▼

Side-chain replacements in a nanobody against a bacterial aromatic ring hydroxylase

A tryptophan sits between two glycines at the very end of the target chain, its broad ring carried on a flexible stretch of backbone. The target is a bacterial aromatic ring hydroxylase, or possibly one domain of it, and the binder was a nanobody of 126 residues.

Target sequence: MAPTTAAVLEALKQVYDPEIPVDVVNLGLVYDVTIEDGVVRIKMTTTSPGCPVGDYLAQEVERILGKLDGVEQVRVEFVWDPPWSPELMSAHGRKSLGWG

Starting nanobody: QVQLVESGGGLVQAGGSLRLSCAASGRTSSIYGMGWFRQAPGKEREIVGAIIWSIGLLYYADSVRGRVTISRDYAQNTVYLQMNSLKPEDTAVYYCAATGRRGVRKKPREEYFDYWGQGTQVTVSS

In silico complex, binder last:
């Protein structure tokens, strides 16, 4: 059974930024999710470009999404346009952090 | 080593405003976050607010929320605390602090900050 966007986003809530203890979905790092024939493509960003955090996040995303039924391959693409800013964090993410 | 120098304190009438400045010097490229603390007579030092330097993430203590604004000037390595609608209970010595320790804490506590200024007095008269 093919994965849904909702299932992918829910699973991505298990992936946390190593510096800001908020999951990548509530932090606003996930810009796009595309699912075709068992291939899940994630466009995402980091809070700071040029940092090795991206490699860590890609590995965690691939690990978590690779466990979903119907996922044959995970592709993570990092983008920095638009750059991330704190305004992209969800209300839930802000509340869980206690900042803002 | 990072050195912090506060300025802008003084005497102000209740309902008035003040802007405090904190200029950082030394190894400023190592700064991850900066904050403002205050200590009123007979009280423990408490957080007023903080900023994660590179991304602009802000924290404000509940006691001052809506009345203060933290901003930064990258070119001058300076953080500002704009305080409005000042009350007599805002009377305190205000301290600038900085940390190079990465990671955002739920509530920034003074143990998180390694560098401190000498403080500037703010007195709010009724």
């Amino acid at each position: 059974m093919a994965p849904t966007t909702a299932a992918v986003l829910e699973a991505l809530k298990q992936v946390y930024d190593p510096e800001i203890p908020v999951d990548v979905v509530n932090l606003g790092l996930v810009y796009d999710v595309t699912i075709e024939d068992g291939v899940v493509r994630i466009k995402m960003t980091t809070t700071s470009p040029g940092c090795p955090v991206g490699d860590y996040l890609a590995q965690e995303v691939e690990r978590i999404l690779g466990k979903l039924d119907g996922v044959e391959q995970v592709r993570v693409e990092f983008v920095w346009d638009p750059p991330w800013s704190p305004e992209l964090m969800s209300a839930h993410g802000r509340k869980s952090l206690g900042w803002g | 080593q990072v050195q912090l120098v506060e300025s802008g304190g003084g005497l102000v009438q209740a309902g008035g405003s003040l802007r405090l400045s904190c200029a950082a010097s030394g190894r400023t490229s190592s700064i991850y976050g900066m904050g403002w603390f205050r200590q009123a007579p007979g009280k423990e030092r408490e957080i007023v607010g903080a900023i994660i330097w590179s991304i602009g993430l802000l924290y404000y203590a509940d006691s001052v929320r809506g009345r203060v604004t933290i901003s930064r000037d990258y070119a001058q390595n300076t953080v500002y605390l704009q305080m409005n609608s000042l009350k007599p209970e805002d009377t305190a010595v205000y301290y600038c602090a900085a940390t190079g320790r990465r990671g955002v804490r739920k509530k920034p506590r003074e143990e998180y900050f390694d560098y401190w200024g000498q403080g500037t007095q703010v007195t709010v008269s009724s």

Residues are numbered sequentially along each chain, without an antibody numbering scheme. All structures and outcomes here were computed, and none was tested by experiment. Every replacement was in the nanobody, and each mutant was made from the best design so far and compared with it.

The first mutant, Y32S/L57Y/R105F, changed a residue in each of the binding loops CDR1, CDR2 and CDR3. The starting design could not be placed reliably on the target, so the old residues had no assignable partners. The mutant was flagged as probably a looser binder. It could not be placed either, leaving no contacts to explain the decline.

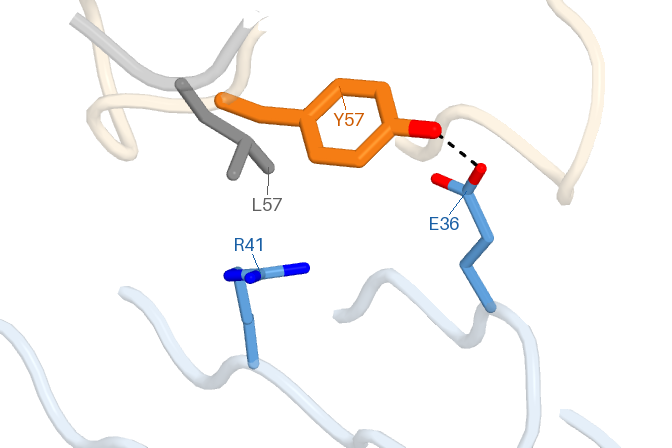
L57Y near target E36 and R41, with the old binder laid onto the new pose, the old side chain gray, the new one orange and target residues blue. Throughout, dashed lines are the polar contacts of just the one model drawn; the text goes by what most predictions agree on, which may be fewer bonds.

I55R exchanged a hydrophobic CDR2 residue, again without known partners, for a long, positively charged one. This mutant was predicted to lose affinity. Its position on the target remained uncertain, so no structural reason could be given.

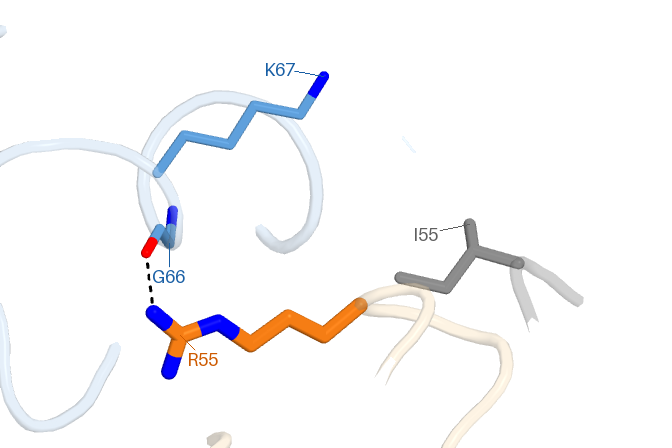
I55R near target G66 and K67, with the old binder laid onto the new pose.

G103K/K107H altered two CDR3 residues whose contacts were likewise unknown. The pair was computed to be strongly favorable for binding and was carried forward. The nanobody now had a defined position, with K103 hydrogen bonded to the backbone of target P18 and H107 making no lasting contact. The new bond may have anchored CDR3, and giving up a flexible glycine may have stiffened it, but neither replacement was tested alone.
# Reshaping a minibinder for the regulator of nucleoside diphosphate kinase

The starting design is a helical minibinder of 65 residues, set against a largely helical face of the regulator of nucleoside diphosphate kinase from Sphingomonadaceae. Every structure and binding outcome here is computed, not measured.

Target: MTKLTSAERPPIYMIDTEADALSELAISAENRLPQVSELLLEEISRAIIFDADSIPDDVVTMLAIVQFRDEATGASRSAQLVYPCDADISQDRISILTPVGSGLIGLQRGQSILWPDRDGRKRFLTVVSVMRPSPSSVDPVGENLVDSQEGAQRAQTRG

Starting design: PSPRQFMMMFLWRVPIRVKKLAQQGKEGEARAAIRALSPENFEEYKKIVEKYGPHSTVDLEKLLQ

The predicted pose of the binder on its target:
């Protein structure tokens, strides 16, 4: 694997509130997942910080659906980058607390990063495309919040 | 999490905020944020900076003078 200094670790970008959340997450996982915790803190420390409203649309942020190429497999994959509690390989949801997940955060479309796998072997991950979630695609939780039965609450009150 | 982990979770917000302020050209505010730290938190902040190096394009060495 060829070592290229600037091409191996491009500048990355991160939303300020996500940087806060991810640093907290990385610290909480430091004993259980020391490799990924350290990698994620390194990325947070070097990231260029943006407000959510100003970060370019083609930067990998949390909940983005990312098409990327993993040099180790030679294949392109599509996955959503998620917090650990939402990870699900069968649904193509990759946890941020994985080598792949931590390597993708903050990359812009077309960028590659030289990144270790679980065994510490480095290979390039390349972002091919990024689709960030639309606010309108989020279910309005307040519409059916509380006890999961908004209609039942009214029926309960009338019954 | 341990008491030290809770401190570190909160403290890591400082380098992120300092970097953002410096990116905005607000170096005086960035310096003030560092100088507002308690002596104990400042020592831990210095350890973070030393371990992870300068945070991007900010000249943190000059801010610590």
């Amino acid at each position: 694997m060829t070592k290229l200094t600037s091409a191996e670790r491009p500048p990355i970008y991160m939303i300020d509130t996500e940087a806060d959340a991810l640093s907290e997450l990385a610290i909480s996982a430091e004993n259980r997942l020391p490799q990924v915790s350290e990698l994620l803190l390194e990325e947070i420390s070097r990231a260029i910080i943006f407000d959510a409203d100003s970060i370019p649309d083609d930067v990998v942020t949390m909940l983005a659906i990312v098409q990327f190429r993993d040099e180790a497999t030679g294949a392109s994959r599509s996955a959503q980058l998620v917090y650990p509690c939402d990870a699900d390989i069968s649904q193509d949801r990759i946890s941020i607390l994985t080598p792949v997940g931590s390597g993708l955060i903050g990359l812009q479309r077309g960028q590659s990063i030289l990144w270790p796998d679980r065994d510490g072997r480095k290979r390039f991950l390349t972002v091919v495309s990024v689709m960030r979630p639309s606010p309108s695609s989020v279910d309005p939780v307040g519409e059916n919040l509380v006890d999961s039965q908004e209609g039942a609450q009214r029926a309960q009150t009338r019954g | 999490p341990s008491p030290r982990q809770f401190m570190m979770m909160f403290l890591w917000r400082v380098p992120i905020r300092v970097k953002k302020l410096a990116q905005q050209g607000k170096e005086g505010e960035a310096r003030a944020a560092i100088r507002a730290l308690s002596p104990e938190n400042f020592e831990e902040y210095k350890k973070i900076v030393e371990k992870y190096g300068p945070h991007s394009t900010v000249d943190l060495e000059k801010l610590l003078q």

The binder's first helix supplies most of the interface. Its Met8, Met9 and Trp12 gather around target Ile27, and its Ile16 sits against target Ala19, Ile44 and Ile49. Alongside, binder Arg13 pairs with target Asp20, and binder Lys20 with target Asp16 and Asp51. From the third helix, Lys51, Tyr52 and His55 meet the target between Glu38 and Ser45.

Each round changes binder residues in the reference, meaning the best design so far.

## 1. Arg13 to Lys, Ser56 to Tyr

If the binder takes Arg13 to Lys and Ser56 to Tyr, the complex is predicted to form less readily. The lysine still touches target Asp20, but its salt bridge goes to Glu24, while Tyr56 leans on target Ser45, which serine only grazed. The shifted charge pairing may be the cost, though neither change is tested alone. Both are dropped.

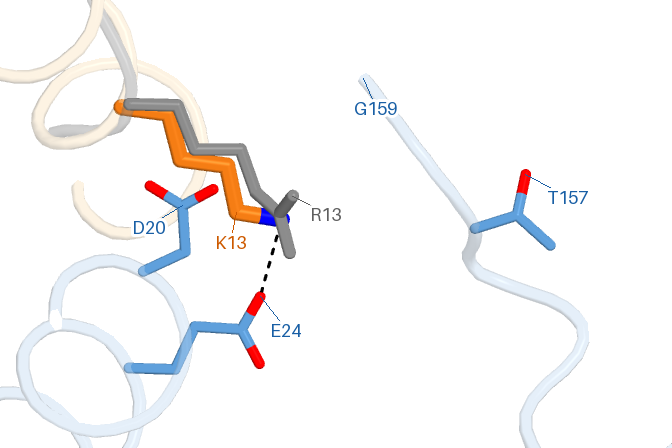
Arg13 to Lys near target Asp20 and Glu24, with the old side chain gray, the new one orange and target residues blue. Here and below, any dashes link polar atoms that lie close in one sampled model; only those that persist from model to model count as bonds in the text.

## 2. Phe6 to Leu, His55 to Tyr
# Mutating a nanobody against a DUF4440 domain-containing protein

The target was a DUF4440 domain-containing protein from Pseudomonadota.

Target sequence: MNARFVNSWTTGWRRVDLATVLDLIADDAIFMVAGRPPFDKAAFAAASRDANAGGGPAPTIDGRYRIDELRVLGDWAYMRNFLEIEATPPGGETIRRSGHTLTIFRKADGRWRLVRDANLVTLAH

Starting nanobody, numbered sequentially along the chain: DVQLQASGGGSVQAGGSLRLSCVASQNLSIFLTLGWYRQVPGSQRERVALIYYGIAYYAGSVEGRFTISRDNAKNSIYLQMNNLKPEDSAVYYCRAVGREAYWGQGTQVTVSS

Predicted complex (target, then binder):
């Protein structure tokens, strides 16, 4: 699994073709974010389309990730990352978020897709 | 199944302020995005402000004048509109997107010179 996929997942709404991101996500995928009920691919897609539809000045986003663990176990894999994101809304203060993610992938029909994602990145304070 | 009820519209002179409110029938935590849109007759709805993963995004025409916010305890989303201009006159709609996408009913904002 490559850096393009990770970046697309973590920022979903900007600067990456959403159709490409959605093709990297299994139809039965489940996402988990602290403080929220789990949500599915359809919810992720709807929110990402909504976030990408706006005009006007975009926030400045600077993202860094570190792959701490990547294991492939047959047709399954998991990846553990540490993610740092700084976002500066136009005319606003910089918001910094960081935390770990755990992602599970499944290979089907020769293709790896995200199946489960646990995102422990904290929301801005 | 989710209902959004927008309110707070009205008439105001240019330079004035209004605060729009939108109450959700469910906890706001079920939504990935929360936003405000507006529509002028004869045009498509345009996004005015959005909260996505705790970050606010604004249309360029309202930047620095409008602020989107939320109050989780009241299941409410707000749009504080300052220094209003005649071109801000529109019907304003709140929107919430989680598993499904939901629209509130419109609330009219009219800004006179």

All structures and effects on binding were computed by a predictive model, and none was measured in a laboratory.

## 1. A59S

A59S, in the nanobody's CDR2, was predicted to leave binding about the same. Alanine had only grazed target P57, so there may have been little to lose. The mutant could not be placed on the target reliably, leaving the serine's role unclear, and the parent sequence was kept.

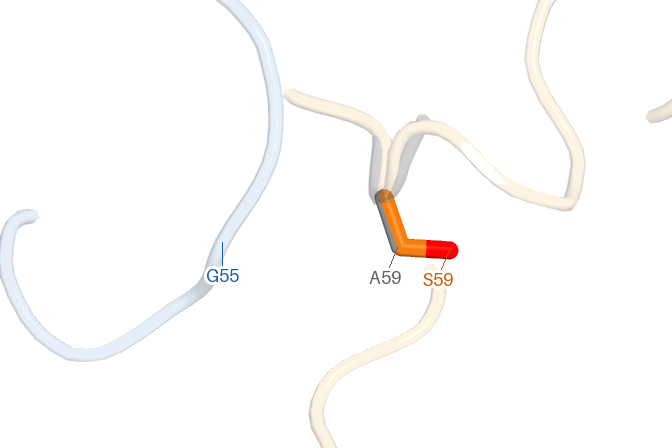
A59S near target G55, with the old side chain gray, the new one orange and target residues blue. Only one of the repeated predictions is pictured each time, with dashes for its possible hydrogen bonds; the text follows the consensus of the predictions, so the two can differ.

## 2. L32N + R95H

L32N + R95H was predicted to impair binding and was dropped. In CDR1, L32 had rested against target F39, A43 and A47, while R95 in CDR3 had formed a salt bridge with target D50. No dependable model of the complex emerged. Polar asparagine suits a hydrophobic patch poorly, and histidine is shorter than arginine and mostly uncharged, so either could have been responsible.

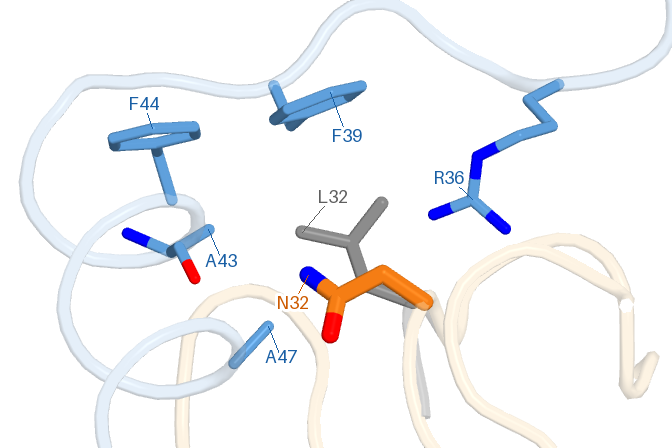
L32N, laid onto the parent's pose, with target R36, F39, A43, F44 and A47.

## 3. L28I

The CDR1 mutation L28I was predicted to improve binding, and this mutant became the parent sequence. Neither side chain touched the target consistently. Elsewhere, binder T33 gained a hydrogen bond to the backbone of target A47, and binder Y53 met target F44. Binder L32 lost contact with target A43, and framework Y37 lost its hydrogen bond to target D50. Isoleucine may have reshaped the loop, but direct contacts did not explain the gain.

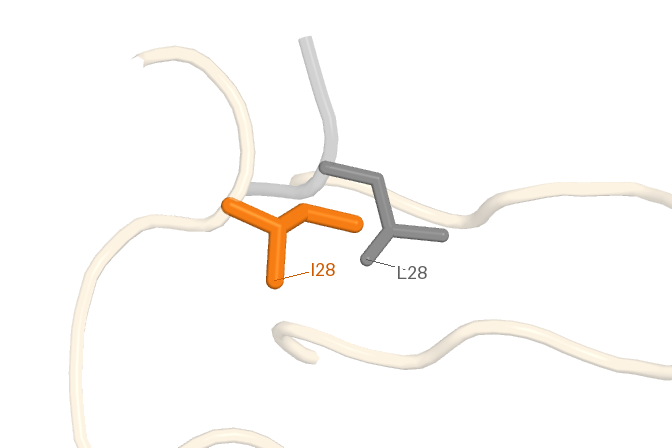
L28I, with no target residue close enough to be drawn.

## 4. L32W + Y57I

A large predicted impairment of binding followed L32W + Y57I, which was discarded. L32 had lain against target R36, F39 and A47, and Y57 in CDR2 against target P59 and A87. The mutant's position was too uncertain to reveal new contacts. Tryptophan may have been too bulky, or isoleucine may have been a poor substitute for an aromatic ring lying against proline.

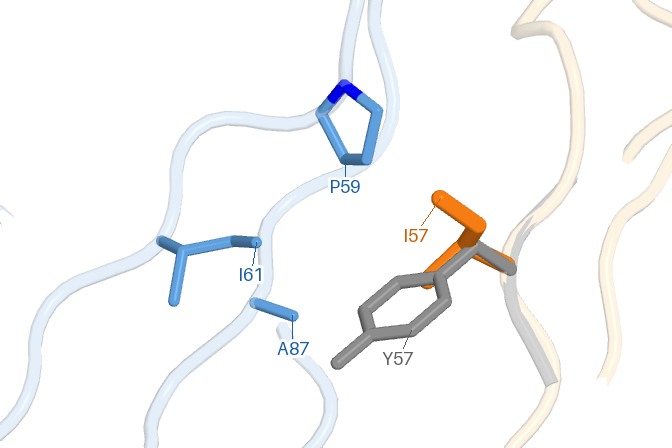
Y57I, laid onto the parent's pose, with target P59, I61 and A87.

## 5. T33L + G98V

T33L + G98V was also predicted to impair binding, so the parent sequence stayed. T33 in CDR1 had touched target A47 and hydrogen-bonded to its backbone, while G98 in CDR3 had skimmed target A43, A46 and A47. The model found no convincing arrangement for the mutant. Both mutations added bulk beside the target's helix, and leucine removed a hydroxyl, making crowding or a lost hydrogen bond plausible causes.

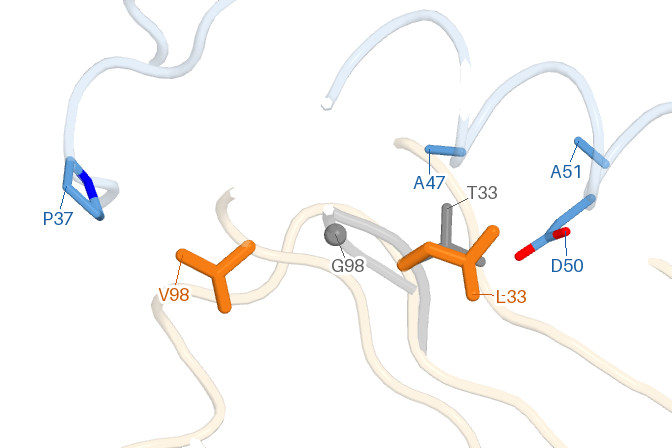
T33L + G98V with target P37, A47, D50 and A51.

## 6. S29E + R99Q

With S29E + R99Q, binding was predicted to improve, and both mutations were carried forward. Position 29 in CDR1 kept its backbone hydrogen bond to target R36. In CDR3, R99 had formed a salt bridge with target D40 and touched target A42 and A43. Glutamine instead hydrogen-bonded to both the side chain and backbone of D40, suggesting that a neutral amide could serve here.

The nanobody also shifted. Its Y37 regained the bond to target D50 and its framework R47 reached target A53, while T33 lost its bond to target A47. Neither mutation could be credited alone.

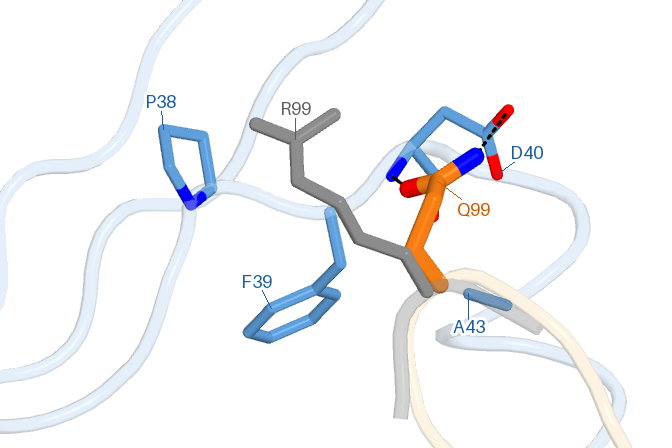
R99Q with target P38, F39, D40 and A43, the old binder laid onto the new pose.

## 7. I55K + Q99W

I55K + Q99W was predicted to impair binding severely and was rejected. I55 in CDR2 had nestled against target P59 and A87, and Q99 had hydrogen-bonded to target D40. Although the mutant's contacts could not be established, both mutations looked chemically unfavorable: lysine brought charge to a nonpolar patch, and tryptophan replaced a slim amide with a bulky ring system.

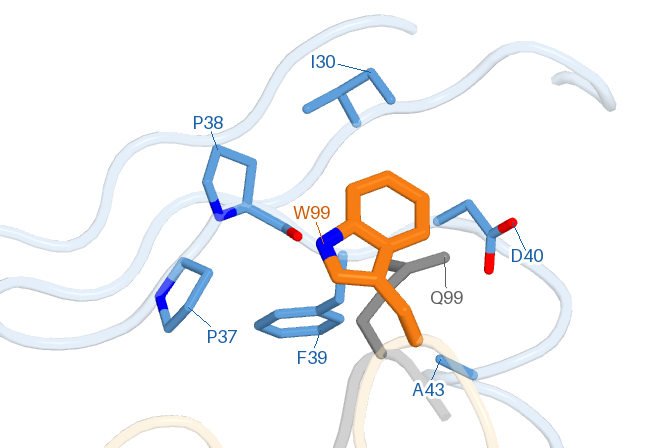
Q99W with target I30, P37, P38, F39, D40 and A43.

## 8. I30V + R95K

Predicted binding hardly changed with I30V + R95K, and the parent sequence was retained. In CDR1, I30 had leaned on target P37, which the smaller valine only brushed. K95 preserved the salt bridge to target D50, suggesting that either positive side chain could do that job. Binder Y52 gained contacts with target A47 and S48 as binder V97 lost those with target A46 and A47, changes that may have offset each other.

▲

What you need to do: Look above for the line containing "L32N, laid onto" and the line containing "A large predicted", then reproduce both and everything between them exactly, pictures omitted.

Solution to the problem:
L32N, laid onto the parent's pose, with target R36, F39, A43, F44 and A47.

## 3. L28I

The CDR1 mutation L28I was predicted to improve binding, and this mutant became the parent sequence. Neither side chain touched the target consistently. Elsewhere, binder T33 gained a hydrogen bond to the backbone of target A47, and binder Y53 met target F44. Binder L32 lost contact with target A43, and framework Y37 lost its hydrogen bond to target D50. Isoleucine may have reshaped the loop, but direct contacts did not explain the gain.

L28I, with no target residue close enough to be drawn.

## 4. L32W + Y57I

A large predicted impairment of binding followed L32W + Y57I, which was discarded. L32 had lain against target R36, F39 and A47, and Y57 in CDR2 against target P59 and A87. The mutant's position was too uncertain to reveal new contacts. Tryptophan may have been too bulky, or isoleucine may have been a poor substitute for an aromatic ring lying against proline.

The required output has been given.